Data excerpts
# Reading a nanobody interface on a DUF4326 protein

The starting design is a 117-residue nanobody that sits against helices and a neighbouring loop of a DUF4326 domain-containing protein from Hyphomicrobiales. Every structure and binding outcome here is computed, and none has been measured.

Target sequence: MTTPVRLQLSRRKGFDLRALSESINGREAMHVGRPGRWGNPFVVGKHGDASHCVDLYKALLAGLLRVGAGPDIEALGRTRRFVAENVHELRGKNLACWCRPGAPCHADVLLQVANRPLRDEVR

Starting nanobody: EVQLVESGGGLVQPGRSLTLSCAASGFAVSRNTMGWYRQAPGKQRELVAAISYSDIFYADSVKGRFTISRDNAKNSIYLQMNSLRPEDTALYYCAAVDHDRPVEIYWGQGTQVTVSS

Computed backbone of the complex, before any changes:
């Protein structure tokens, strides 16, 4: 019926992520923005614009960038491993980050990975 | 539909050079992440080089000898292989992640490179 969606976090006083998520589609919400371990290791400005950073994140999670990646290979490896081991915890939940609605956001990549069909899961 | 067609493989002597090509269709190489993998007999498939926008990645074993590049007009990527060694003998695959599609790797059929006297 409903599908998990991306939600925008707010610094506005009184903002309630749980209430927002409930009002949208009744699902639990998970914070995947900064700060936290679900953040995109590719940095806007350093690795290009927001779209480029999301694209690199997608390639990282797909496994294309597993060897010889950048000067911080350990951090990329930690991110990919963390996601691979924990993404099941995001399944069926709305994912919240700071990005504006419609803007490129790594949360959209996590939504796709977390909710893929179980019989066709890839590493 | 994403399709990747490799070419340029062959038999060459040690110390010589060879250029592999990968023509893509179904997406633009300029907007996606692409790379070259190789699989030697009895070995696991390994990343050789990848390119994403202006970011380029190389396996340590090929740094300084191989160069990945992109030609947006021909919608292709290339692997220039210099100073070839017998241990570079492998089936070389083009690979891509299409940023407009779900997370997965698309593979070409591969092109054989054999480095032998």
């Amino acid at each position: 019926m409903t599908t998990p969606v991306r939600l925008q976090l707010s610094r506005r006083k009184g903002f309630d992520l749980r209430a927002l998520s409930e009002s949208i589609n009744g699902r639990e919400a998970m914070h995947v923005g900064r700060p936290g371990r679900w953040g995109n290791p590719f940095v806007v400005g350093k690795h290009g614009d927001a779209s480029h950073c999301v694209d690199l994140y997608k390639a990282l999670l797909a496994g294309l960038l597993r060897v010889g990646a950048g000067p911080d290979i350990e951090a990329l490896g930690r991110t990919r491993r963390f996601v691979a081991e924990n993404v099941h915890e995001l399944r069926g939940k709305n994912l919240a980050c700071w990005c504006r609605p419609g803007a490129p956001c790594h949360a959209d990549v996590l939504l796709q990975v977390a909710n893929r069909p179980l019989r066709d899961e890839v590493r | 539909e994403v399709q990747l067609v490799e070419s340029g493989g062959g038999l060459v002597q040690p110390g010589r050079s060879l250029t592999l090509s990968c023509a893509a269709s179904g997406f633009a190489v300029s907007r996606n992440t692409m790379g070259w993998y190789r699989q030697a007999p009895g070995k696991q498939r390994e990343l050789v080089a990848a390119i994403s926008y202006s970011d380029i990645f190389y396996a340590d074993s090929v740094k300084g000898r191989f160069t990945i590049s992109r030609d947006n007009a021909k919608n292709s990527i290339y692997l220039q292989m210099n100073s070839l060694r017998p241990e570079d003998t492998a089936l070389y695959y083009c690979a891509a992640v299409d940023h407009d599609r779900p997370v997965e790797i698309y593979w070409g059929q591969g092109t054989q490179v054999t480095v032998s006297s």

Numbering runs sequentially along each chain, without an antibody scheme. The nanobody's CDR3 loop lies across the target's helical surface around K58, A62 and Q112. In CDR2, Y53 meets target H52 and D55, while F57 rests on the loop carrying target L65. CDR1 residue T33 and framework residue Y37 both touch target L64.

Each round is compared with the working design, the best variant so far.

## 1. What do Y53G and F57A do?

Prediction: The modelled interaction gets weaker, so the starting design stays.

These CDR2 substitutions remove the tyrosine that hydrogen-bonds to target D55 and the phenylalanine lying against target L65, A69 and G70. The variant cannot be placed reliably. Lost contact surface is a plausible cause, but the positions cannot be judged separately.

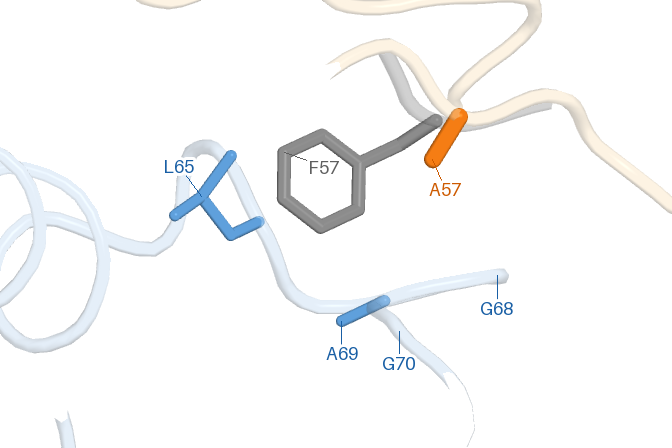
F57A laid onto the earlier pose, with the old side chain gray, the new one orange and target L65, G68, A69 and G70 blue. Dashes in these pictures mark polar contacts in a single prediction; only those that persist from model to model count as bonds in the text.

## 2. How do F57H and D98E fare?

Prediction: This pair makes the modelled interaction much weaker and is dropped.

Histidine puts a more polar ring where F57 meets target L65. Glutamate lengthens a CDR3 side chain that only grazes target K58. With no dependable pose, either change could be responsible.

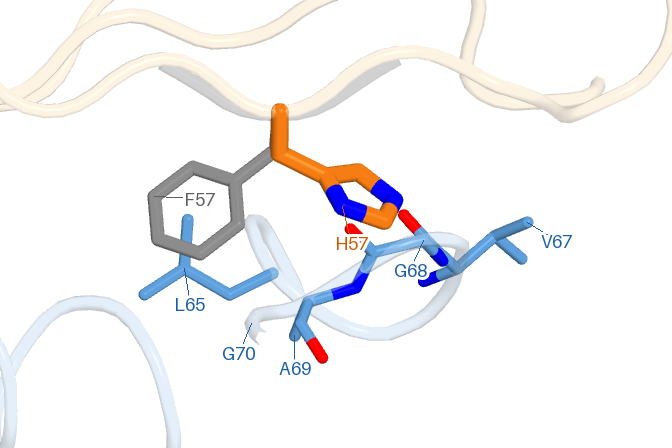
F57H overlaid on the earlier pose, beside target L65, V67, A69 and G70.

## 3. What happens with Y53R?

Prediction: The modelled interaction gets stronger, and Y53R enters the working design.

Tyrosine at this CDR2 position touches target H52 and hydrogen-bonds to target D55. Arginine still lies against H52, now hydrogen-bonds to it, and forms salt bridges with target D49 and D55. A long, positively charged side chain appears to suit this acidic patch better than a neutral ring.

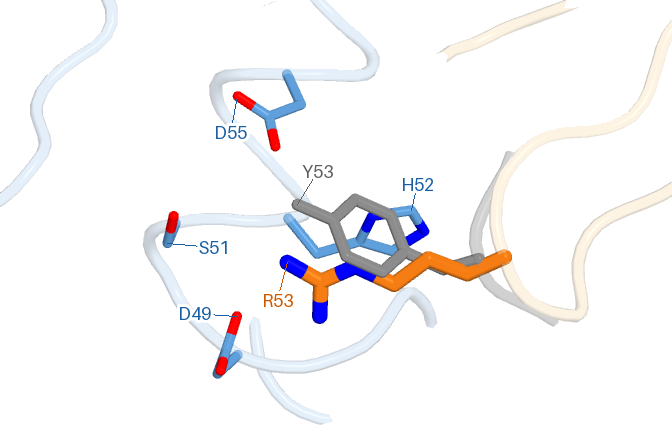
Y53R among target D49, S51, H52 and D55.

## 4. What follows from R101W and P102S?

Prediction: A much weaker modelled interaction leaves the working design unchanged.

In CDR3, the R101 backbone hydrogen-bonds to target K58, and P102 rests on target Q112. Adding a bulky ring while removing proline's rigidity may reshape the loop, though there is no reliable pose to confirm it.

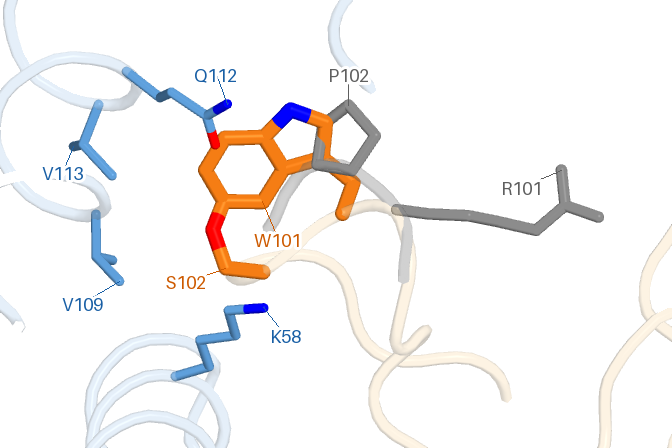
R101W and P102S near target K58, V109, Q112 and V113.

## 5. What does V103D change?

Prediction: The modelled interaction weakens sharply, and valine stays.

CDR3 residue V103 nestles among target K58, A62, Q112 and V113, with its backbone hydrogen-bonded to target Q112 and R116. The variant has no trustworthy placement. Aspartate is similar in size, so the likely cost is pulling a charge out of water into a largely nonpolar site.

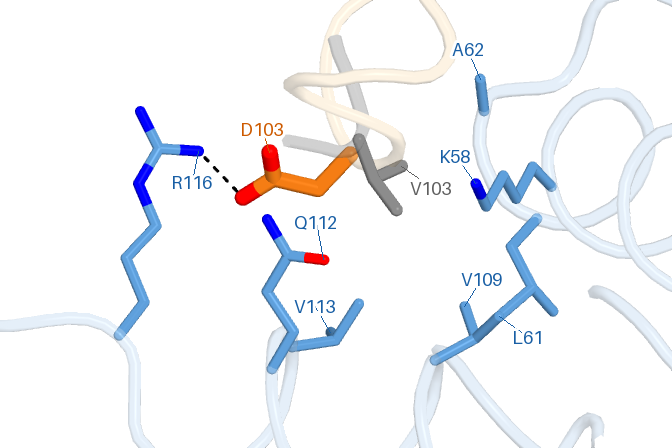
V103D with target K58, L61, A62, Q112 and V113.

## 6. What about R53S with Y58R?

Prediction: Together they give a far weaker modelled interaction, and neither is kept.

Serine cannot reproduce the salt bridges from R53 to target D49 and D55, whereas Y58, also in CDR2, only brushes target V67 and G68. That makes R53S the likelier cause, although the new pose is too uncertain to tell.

▶ _BRIEF_
Show the lines above that include "much".

▶ _REPLY TO THE EXERCISE_
Prediction: This pair makes the modelled interaction much weaker and is dropped.
Prediction: A much weaker modelled interaction leaves the working design unchanged.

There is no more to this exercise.